4.5.2 Omschakelen of toevoegen bedrijfsvorm of -activiteit
Burgemeester en wethouders kunnen voor gronden met de bestemming 'Bedrijf' bij omgevingsvergunning afwijken van de gebruiksregels voor het omschakelen naar een andere bedrijfsactiviteit of het toevoegen van een extra bedrijfsactiviteit dan de reeds bestaande niet-agrarische of agrarisch verwante activiteit, mits voldaan wordt aan de volgende voorwaarden:
a. uit een bedrijfsplan blijkt dat er sprake is van een duurzame, bedrijfsmatige activiteit;
b. de nieuwe activiteit draagt bij aan de ontwikkeling van de plattelandseconomie en versterkt de kernkwaliteiten van het desbetreffende gebied zoals omschreven in de gemeentelijke Structuurvisie en de provinciale Verordening Ruimte;
c. andere functies in de omgeving mogen niet worden belemmerd;
d. op een bestemmingsvlak met de aanduiding 'specifieke vorm van bedrijf - niet-agrarisch' of 'specifieke vorm van bedrijf - voormalig agrarisch bedrijf' is een niet-agrarische activiteit toegestaan die valt binnen de milieucategorie 1 of 2 van de Staat van bedrijfsactiviteiten of een daarmee vergelijkbare activiteit zoals omschreven in artikel 4.5.4;
e. op een bestemmingsvlak met de aanduiding 'specifieke vorm van bedrijf - agrarisch verwant' of 'specifieke vorm van bedrijf - voormalig agrarisch bedrijf agrarisch verwant' is een agrarische verwante activiteit of agrarisch-technisch hulpbedrijf toegestaan;
f. de bedrijvigheid dient kleinschalig te zijn;
g. er dient sloop van overtollige gebouwen plaats te vinden;
h. bij hergebruik van monumentale en beeldbepalende panden dient het karakter van het pand te worden gerespecteerd;
i. de ruimtelijke ontwikkeling dient te voldoen aan de uitgangspunten van de Handreiking Kwaliteitsverbetering van het landschap zoals opgenomen als bijlage 1 Handreiking kwaliteitsverbetering van het landschap bij de regels;
j. parkeren dient op het bestemmingsvlak plaats te vinden;
k. reclameaanduidingen zijn bescheiden;
l. er mag geen buitenopslag op het erf plaatsvinden;
m. bij toename van bebouwing of verharding dient minimaal hydrologisch neutraal gebouwd te worden;
n. er vindt geen onevenredige aantasting plaats van de in geding zijnde belangen, waaronder die van omwonenden en omliggende (agrarische) bedrijven;
o. de omschakeling mag niet leiden tot een zelfstandige kantoorvoorziening met een baliefunctie;
p. de omschakeling mag niet leiden tot een zelfstandige detailhandelsvoorziening met een verkoopvloeroppervlakte van meer dan 200 m².

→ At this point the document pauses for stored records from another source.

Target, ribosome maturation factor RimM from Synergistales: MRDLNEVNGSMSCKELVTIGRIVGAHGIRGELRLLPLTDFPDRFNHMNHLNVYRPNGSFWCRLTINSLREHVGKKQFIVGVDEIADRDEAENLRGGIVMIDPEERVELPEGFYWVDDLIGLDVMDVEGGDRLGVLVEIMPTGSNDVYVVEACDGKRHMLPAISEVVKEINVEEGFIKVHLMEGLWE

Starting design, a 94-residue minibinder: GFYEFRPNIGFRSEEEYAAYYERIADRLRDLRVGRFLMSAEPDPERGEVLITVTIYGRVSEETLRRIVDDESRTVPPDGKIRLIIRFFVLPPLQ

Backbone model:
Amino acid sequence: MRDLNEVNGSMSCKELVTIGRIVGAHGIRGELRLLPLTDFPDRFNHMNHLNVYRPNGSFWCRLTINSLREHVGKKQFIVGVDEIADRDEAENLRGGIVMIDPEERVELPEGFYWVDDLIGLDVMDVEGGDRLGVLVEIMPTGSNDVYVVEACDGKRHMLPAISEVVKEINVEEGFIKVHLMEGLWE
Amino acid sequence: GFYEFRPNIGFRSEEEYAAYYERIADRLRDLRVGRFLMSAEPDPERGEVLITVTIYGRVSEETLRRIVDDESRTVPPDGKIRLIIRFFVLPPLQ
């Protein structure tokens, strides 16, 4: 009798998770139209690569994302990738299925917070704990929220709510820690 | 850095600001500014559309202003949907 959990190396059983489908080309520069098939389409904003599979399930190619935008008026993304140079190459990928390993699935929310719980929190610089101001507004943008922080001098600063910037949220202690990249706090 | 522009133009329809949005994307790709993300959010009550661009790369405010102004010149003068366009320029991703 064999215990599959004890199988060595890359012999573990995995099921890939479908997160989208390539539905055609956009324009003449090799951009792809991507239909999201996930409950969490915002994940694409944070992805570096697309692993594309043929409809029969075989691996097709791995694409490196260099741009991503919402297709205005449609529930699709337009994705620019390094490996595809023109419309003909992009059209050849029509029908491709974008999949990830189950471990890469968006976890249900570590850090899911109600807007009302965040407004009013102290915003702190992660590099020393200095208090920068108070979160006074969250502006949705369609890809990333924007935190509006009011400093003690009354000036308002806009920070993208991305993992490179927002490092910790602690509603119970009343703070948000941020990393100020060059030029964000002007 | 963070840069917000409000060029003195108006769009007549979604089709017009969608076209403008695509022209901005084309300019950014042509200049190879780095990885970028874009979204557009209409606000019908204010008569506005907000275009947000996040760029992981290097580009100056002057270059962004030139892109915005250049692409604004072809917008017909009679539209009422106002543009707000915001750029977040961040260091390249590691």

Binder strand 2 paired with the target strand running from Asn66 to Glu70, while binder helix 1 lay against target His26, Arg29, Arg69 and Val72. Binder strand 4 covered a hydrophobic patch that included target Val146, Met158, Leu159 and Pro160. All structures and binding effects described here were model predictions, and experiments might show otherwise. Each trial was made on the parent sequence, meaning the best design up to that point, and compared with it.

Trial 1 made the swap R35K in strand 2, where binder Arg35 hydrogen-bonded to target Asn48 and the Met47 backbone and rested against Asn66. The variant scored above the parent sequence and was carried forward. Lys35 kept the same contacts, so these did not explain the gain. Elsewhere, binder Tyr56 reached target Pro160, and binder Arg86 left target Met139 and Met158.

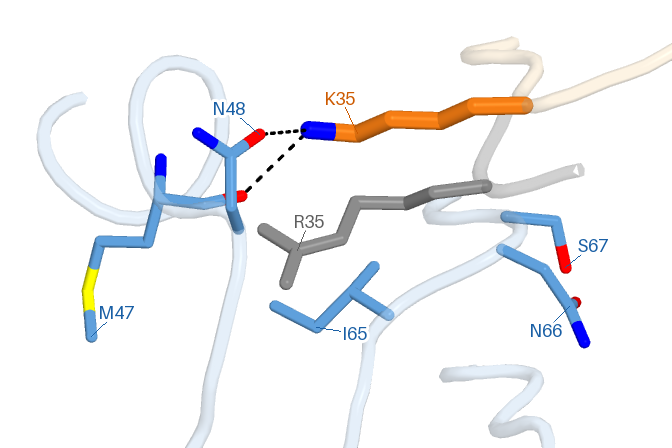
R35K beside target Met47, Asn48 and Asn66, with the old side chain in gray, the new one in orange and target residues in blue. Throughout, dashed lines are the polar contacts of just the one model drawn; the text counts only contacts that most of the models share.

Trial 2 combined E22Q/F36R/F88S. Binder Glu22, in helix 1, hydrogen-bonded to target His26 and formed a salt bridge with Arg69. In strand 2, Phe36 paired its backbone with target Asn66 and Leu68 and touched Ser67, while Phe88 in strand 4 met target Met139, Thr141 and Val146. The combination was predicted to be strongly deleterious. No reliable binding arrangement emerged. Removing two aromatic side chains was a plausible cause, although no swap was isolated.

q. het bedrijf zowel binnen als buiten het plangebied geen onevenredige milieubelasting mag opleveren, ten aanzien van de in de omgeving gelegen bestemming en functies;
r. bij de beoordeling van de aard en invloed van de milieubelasting van een bedrijf de volgende milieubelastingcomponenten mede in de beoordeling dienen te worden betrokken: geluidshinder, geurproductie, stofuitworp, gevaar, straling, visuele hinder, verontreiniging van lucht, bodem en water en de verkeer aantrekkende werking;
s. er dient sprake te zijn van een aanvaardbaar woon- en leefklimaat.